The amount of time patients spend in a doctor's office, $X$, is an exponential random variable with a mean of $10$ minutes.
$(a)$ Find the probability a patient spends less than $5$ minutes with the doctor.
$(b)$ Find the probability a patient spends between $7$ and $10$ minutes with the doctor.
$(c)$ How many patients will this doctor typically see in a $6$-hour surgery?
$(d)$ Another doctor spends $10$ minutes or more with half of his patients. How many fewer patients does he see in his $6$-hour surgery?
Ans: $(a)$ $X\sim \exp(\lambda)$ with $\lambda=\frac{1}{10}$, So, to find the probability that someone spends less than 5 minutes with a doctor,
$P(X< 5)= \int_{0}^{5}\lambda \exp(-\lambda x) dx$.

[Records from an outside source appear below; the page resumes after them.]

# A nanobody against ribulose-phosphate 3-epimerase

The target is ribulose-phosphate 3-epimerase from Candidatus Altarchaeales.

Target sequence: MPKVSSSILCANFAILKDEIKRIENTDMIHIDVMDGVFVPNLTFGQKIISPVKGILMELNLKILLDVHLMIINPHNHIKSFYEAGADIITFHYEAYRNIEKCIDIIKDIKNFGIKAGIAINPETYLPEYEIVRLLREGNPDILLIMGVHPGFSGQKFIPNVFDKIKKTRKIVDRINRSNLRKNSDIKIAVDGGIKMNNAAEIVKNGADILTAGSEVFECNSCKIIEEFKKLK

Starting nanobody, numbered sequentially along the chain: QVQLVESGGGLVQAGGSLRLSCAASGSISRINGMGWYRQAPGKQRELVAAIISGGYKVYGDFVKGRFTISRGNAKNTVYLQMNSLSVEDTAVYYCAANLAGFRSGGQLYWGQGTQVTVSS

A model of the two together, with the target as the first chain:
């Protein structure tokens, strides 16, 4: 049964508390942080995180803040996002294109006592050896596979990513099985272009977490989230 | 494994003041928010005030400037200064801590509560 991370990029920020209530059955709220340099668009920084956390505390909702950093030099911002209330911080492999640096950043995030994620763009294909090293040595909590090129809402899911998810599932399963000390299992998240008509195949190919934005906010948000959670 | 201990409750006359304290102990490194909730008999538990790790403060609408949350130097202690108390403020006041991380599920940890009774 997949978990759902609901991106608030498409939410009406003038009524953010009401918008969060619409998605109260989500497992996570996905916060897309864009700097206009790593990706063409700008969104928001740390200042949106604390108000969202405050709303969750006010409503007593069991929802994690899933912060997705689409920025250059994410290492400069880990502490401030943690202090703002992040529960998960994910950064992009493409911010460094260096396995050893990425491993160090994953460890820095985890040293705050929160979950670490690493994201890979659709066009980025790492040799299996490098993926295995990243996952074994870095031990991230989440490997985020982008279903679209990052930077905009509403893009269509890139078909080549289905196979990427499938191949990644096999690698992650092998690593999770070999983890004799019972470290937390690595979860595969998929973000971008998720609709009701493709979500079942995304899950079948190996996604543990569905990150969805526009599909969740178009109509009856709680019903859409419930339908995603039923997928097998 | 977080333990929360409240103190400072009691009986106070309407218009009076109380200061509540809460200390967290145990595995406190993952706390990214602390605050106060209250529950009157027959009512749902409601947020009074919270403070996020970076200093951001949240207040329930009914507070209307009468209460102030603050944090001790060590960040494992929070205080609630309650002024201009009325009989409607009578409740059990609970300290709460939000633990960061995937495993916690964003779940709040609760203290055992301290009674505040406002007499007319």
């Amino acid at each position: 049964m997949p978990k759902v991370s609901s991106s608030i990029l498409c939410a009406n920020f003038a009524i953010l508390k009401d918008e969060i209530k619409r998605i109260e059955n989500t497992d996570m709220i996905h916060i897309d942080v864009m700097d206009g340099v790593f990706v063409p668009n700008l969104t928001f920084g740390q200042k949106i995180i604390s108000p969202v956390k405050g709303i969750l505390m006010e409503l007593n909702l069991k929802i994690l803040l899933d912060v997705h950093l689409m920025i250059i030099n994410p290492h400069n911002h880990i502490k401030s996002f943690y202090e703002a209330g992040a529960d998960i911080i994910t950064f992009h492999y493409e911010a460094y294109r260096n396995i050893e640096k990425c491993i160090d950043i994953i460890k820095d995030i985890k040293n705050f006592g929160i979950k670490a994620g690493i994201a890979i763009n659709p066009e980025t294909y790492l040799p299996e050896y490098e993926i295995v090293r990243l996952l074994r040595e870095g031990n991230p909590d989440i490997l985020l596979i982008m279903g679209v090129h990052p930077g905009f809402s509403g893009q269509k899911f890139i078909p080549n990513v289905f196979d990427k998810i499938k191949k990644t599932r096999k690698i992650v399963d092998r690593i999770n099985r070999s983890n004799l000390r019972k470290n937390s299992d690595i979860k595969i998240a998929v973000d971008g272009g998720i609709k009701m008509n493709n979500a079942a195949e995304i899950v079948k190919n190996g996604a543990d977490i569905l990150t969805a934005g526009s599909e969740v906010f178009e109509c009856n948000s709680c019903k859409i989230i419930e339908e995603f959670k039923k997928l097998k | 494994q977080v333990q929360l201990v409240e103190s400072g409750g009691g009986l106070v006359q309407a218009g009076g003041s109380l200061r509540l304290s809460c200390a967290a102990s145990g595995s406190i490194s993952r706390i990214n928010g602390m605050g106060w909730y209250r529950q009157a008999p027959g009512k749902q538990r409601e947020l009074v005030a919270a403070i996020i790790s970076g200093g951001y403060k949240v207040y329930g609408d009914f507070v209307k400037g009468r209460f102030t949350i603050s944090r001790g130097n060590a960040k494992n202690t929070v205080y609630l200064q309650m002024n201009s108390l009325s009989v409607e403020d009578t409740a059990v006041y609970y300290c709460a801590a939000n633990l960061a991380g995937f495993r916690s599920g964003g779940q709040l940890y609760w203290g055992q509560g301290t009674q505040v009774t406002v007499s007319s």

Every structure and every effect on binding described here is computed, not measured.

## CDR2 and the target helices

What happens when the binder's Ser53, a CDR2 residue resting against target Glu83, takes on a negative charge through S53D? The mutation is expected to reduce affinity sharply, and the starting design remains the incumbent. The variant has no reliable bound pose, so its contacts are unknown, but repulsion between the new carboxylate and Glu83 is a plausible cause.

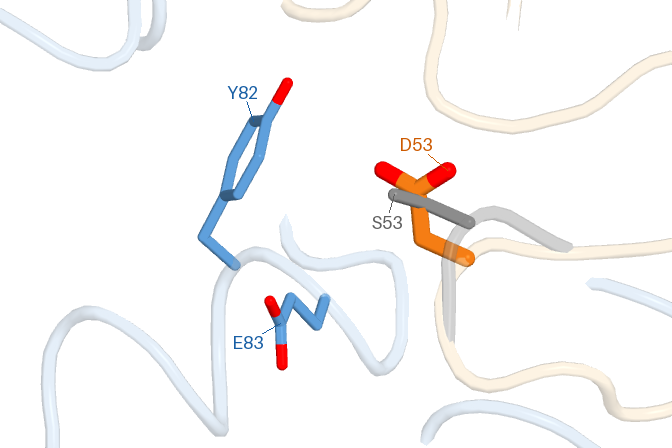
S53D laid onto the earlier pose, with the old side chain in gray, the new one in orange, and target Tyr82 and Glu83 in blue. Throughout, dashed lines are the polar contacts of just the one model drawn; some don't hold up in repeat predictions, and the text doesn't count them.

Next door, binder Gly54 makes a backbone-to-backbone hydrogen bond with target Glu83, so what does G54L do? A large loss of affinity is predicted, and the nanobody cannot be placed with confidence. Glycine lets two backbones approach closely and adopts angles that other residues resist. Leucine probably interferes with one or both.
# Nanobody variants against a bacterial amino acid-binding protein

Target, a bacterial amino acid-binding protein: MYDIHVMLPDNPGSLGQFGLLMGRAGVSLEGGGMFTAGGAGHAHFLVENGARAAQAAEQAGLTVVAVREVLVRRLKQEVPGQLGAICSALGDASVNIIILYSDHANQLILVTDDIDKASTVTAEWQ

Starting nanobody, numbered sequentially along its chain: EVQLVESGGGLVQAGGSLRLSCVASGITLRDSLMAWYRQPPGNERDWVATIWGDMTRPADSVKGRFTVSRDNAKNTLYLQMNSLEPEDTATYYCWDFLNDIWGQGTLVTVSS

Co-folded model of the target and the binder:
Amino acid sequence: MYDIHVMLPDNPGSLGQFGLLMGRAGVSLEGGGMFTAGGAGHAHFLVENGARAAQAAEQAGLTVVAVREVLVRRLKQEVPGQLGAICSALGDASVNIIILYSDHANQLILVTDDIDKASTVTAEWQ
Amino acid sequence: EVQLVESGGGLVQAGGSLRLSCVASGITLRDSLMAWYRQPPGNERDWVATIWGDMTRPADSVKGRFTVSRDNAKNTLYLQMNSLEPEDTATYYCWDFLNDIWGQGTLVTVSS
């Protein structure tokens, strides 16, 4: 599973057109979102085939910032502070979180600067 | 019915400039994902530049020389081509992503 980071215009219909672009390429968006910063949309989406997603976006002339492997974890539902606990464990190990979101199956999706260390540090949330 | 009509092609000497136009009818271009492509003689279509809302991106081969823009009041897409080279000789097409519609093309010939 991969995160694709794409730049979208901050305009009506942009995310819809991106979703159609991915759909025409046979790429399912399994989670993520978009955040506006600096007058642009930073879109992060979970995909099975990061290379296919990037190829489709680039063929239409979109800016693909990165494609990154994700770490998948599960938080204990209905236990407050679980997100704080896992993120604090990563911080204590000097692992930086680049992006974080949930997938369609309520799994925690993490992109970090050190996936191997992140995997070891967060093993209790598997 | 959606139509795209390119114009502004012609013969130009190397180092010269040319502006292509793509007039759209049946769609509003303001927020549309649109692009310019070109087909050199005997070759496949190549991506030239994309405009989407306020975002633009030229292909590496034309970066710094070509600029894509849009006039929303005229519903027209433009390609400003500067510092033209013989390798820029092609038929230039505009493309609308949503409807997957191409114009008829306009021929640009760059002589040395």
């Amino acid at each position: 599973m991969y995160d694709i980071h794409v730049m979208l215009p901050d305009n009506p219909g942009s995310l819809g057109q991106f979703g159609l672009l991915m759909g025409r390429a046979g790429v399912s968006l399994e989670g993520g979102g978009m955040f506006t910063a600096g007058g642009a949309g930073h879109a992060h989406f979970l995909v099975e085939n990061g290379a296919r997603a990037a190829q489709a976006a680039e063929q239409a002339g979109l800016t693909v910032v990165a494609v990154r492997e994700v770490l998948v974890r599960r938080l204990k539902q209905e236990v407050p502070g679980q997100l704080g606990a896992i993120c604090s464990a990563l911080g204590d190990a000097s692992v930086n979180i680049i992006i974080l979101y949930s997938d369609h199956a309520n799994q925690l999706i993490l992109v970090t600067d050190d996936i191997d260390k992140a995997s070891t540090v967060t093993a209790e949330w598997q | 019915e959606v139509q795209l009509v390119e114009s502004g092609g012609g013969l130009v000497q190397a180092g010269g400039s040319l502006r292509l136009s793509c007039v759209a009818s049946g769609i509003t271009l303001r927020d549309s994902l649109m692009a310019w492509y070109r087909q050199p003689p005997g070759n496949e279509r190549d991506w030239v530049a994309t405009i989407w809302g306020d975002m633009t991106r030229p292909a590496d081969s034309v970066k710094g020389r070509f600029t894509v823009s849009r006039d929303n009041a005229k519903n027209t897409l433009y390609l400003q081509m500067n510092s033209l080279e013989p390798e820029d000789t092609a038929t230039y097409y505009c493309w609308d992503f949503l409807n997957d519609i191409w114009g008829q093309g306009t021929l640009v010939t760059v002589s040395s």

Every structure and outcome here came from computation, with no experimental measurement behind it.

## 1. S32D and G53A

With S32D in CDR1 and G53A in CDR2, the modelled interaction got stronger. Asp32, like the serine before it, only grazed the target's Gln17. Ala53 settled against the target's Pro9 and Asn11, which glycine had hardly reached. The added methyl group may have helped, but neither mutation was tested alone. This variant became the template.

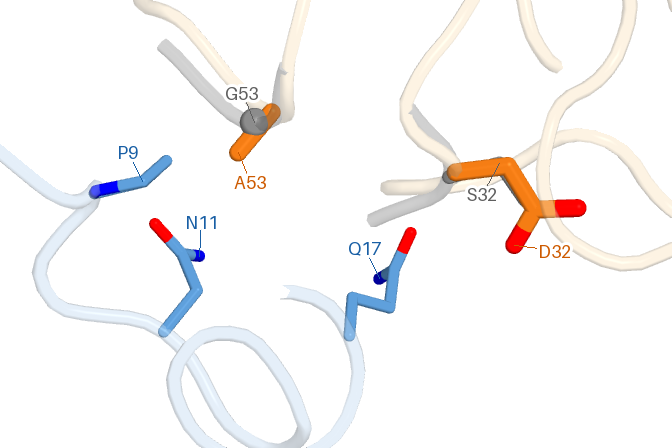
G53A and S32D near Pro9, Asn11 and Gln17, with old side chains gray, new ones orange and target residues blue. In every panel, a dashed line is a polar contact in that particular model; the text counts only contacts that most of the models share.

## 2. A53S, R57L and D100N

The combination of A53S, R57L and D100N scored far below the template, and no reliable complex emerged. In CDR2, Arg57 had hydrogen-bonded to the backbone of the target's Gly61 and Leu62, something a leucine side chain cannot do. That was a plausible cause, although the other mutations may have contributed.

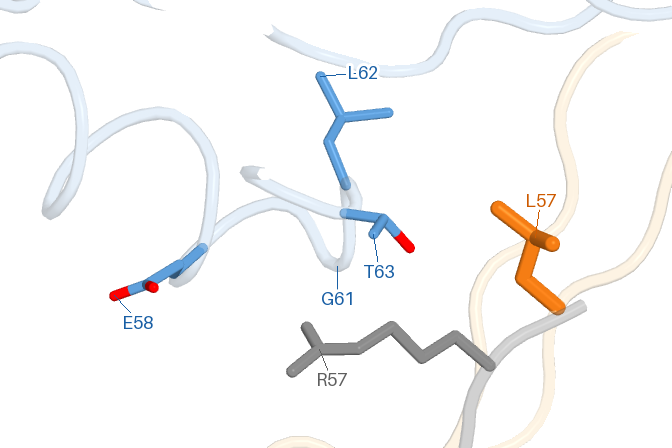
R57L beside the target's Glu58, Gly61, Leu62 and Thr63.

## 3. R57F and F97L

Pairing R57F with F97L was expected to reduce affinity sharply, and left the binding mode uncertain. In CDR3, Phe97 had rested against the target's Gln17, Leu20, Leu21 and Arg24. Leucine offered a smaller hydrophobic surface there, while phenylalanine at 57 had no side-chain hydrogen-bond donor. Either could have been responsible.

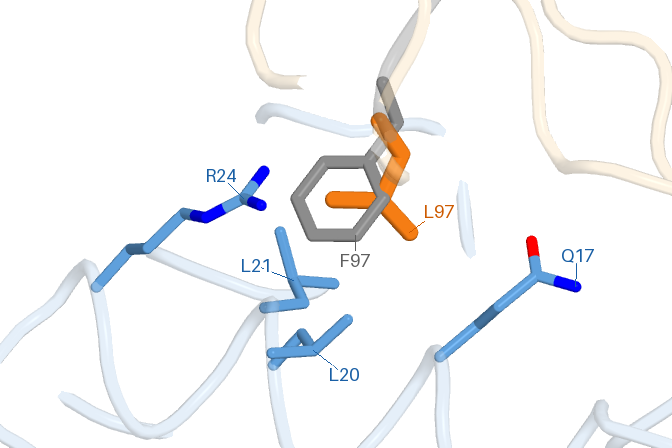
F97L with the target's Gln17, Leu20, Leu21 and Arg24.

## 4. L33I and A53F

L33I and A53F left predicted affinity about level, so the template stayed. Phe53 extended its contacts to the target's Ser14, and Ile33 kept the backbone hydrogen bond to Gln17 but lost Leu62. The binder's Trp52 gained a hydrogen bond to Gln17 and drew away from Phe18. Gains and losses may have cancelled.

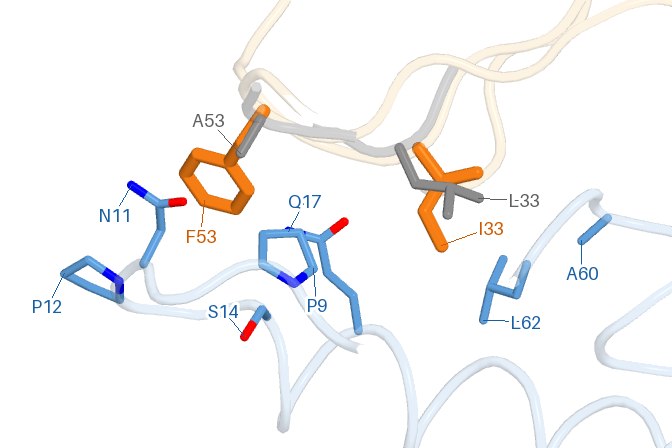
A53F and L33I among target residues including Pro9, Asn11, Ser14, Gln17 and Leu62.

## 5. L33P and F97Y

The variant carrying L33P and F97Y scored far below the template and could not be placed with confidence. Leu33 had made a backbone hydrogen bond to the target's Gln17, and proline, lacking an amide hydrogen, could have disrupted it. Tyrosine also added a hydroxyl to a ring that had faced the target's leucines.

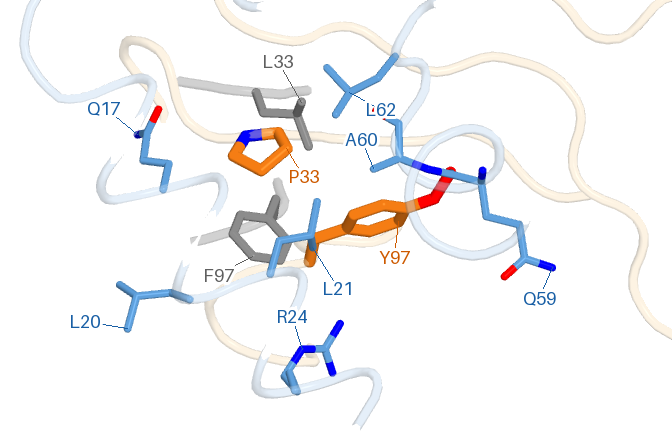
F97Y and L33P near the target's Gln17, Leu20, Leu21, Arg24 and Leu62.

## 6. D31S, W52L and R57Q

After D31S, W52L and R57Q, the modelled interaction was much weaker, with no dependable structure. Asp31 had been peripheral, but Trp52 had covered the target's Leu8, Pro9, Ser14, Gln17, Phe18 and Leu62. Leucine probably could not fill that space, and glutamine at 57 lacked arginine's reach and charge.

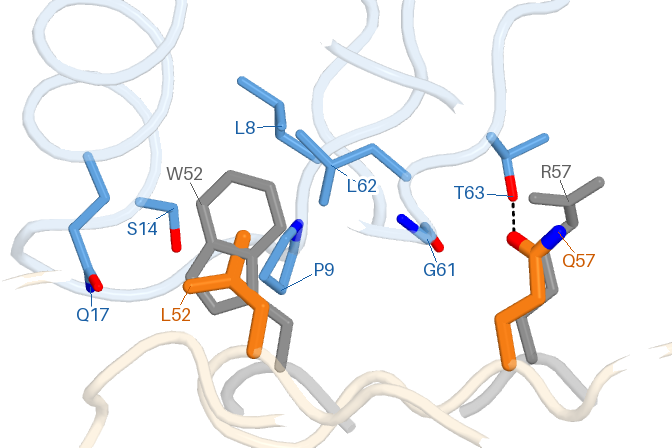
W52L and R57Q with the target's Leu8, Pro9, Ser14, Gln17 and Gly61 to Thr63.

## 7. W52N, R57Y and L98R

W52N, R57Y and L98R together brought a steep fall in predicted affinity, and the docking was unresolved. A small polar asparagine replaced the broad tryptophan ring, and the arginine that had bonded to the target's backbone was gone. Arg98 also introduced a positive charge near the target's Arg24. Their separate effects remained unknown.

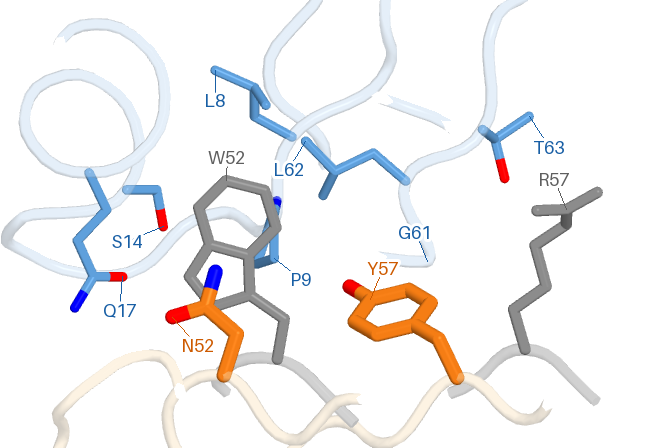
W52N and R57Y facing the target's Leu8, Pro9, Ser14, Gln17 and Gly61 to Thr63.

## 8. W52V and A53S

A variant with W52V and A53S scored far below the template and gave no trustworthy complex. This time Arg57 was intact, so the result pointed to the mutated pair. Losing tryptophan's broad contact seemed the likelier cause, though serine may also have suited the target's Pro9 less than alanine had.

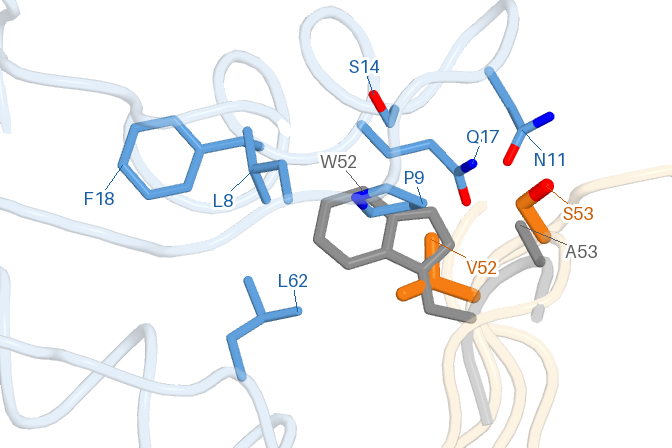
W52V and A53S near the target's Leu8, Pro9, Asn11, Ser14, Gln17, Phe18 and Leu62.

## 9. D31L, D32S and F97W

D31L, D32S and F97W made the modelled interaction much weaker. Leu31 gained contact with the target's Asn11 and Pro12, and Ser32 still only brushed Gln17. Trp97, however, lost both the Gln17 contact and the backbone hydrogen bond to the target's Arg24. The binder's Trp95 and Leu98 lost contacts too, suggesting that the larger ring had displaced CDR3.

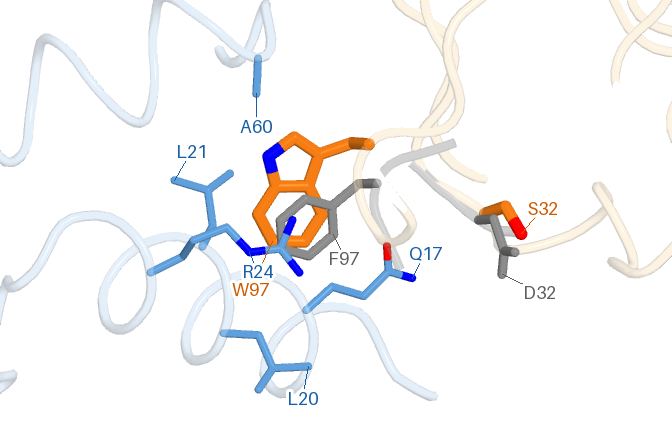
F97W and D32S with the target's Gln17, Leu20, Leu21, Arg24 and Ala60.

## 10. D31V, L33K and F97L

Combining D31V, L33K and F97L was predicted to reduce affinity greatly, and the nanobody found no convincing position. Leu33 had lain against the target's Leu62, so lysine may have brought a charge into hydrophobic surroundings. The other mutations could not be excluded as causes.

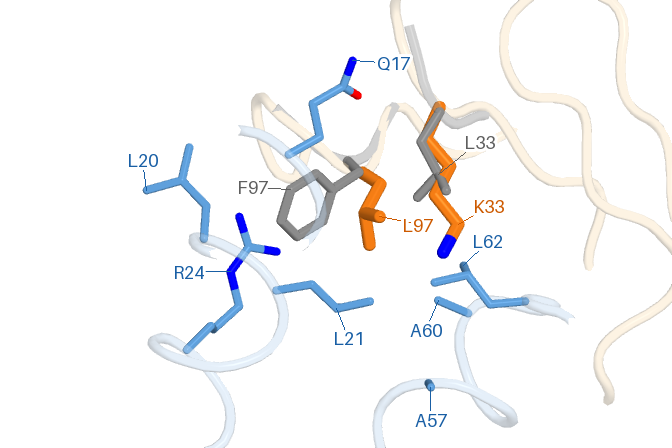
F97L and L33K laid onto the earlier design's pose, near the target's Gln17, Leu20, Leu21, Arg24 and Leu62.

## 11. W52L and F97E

$(b)$ $P(7<X< 10)= \int_{7}^{10}\lambda \exp(-\lambda x) dx$.
$(c)$ No idea, could anyone please help.
$(d)$ No idea, could anyone please help.
Thanks!
$(c)$ If the time spent per patient is an exponential random variable, then the number of patients seen in a fixed time interval is a Poisson random variable with rate proportional to the length of that time interval.
Specifically, since $6$ hours is equal to $360$ minutes, the random number of patients seen in this time interval is Poisson distributed with rate $36$ patients per $6$ hours, and the expected number of such patients seen is also $36$ patients.
$(d)$ let $Y$ be the random time spent per patient for the second doctor. You are given $$\Pr[Y \ge 10] = 1/2.$$ If $Y$ is also exponentially distributed, this means $$1/2 = \Pr[Y \ge 10] = e^{-10 \lambda},$$ and solving for $\lambda$ in this equation gives you the corresponding rate parameter for this doctor's time spent. The average number of patients seen for this doctor is $1/\lambda$.